I enter and what I see, or what I assume I see, is my family, sitting around a table covered with a white tablecloth. Our silver candlesticks, one still slightly bent, candles are shining bright…food is on the table.

I realize it must be Friday night - the Sabbath. I can only see my mother. The others are just shadows.

I'm standing in the doorway and my mother says, "Come in. Why are you standing there? Sit down and eat."

I continue standing.

"Where is my son Shoel?," she asks.

"He'll be here soon," I reply.

My mother's face becomes very sad, and very quietly, through tears, she says, "No, he will never come back!" Her mournful crying was breaking my heart.

I awoke, my face wet with tears. I knew she was right. I knew the meaning of my dream, no matter how hard I tried to reject the interpretation.

I couldn't make myself view Shoel's body, never having seen a corpse in my life. There's another thing for which I will never forgive myself, until my dying day.

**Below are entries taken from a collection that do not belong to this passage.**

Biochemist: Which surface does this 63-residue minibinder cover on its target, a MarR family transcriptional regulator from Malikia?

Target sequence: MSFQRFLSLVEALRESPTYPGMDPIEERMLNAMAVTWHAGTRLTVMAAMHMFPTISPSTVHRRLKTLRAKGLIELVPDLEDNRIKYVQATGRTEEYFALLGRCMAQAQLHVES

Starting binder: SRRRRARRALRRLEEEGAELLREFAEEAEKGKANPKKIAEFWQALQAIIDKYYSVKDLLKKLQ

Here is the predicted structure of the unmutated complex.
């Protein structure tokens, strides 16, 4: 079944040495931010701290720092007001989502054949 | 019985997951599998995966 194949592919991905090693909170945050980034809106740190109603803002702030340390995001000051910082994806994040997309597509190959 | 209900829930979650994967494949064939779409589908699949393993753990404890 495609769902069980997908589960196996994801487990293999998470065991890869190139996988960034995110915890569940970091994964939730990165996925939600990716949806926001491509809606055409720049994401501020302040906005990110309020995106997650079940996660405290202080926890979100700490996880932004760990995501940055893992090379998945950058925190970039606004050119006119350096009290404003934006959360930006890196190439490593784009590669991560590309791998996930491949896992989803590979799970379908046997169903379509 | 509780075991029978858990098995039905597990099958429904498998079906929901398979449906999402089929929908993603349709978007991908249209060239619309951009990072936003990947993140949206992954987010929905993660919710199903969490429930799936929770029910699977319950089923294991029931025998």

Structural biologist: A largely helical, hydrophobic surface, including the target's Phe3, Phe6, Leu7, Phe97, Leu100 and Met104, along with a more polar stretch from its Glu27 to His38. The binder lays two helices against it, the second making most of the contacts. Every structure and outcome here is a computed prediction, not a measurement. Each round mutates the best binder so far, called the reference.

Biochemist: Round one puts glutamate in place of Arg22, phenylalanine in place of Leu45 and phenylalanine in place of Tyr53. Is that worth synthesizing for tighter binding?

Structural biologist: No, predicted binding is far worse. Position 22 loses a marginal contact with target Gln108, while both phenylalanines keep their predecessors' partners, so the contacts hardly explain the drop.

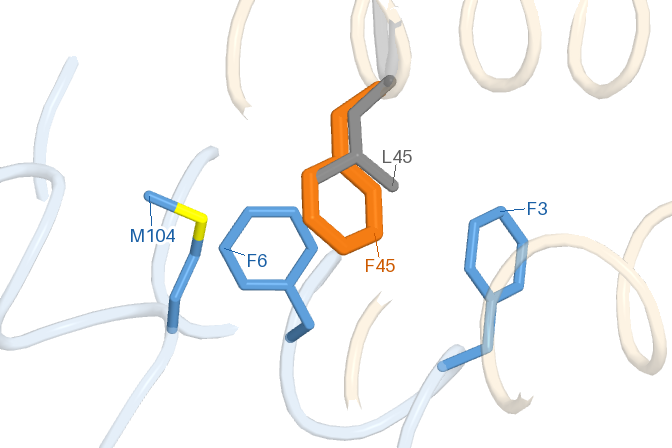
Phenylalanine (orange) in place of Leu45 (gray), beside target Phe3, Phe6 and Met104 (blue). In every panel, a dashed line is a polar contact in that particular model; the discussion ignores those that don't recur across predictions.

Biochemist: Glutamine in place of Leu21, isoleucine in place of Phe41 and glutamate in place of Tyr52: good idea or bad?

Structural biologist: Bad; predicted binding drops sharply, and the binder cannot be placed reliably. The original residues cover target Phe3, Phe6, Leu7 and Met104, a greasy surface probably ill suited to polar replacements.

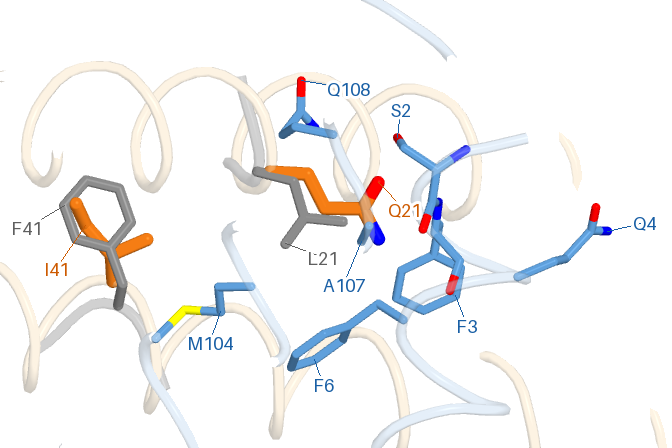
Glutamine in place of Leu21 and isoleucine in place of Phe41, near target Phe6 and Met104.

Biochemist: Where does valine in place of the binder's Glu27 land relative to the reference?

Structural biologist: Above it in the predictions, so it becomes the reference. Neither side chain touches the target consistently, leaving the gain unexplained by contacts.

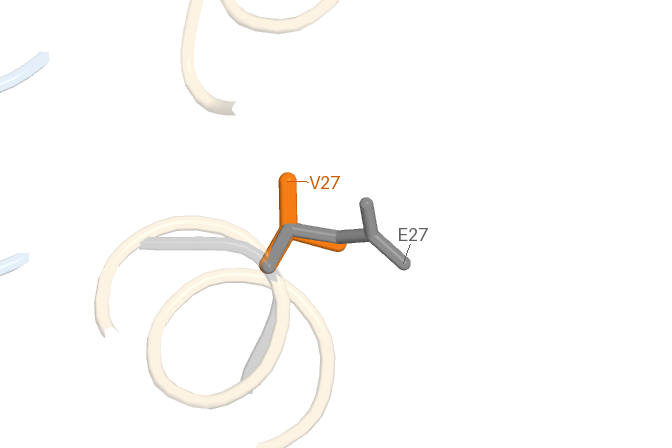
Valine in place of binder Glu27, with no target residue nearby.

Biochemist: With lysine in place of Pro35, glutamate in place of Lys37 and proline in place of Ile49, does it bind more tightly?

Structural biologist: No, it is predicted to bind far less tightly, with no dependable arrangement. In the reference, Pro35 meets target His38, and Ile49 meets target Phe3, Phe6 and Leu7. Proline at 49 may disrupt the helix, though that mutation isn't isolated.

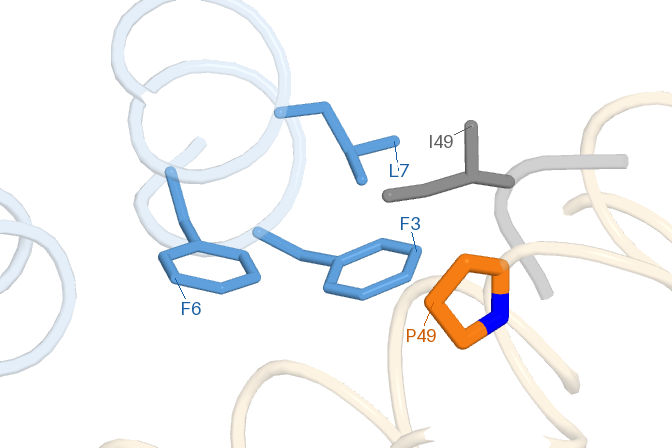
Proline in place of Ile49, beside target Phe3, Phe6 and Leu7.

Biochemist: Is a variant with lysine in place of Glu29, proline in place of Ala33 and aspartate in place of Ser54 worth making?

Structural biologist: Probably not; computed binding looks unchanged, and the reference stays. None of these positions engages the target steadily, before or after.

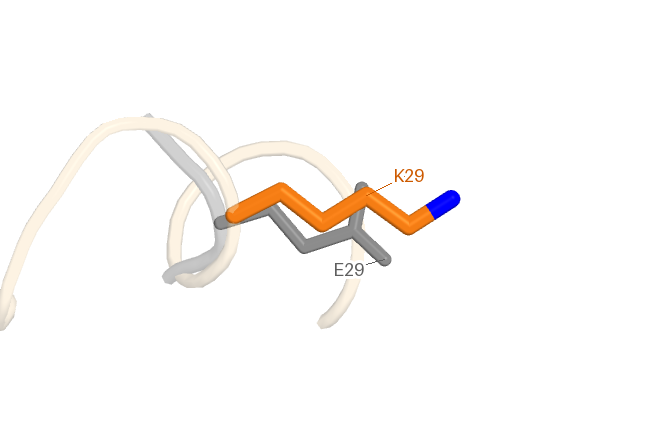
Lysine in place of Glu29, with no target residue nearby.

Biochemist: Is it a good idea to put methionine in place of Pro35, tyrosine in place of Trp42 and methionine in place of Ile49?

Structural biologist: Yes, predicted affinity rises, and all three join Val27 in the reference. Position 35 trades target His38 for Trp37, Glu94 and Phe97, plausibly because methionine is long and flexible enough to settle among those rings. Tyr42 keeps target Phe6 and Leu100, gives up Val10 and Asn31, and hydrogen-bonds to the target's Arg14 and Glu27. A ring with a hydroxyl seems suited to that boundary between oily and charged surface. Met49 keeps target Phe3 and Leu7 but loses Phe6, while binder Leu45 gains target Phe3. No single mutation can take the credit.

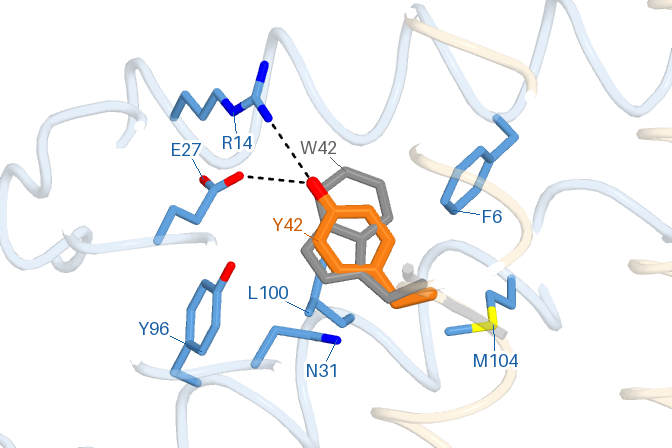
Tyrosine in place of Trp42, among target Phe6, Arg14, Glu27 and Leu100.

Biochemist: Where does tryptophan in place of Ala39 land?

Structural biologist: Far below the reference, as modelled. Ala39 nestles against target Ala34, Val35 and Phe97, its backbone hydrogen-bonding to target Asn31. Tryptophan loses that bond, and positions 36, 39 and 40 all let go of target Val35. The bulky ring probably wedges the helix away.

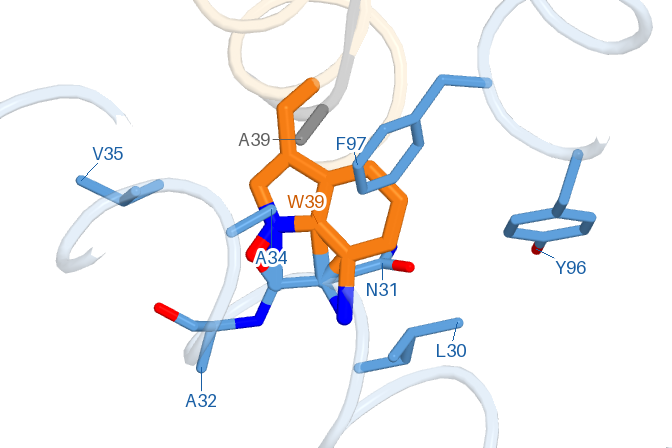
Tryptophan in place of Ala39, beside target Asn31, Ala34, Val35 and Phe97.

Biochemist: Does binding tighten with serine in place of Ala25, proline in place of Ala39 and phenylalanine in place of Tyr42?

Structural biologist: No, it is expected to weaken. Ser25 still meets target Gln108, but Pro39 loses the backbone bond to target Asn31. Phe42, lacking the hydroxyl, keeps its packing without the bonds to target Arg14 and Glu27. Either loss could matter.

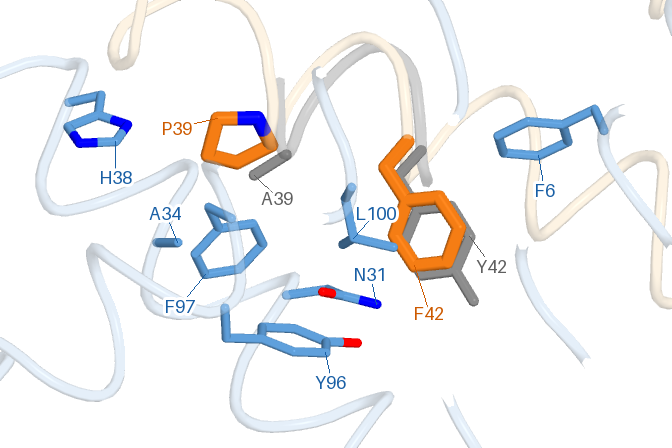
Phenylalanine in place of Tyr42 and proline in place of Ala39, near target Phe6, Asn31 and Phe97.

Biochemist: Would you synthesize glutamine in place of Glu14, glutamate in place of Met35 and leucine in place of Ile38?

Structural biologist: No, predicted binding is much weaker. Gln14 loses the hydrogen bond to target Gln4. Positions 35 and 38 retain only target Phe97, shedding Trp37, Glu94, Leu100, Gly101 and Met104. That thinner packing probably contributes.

The vultures had descended: The things he wanted me to take home disappeared. It didn't matter to me anyway. I lost the last connection with my family - the last link gone. I was desperately alone, lonely and poor. Nobody offered to help arrange his burial. I took three days off from work without permission. That eventually landed me in a hard labour camp for six months.

Finally it was left to the city to look after this matter. Ten days after his death, during a very heavy snowfall, I was allowed by my friend Hela Picksman to stand in the window of her apartment and watch the sled carrying my brother's body to the cemetery where he would be buried in an unmarked grave.

It is another load of guilt that I carry, because he was not buried in accordance with Jewish law, which proscribes burial within twenty-four hours and a mourning period of seven days. Shoel was a Cohen, a noble descendant of the Jewish high priests of the Temple, worthy of the highest burial rites.

I could not go with him for his final send-off. I had no shoes or warm clothes. Silently I said my goodbye when the sled disappeared from view. Hela interrupted the saddest moment of my life by asking me to leave her home, because she did not want her husband finding me there. She made me feel like a leper. I was a sorry sight, and not a very clean one.

It has been many years since the day Shoel died. But the grief and guilt is as raw as ever. If anything, I think about him even more often now. At least I know when to light the yahrzeit candle: the eleventh day of Adar II, 5703. He is the only member of the family whose date of death and approximate place of burial I know.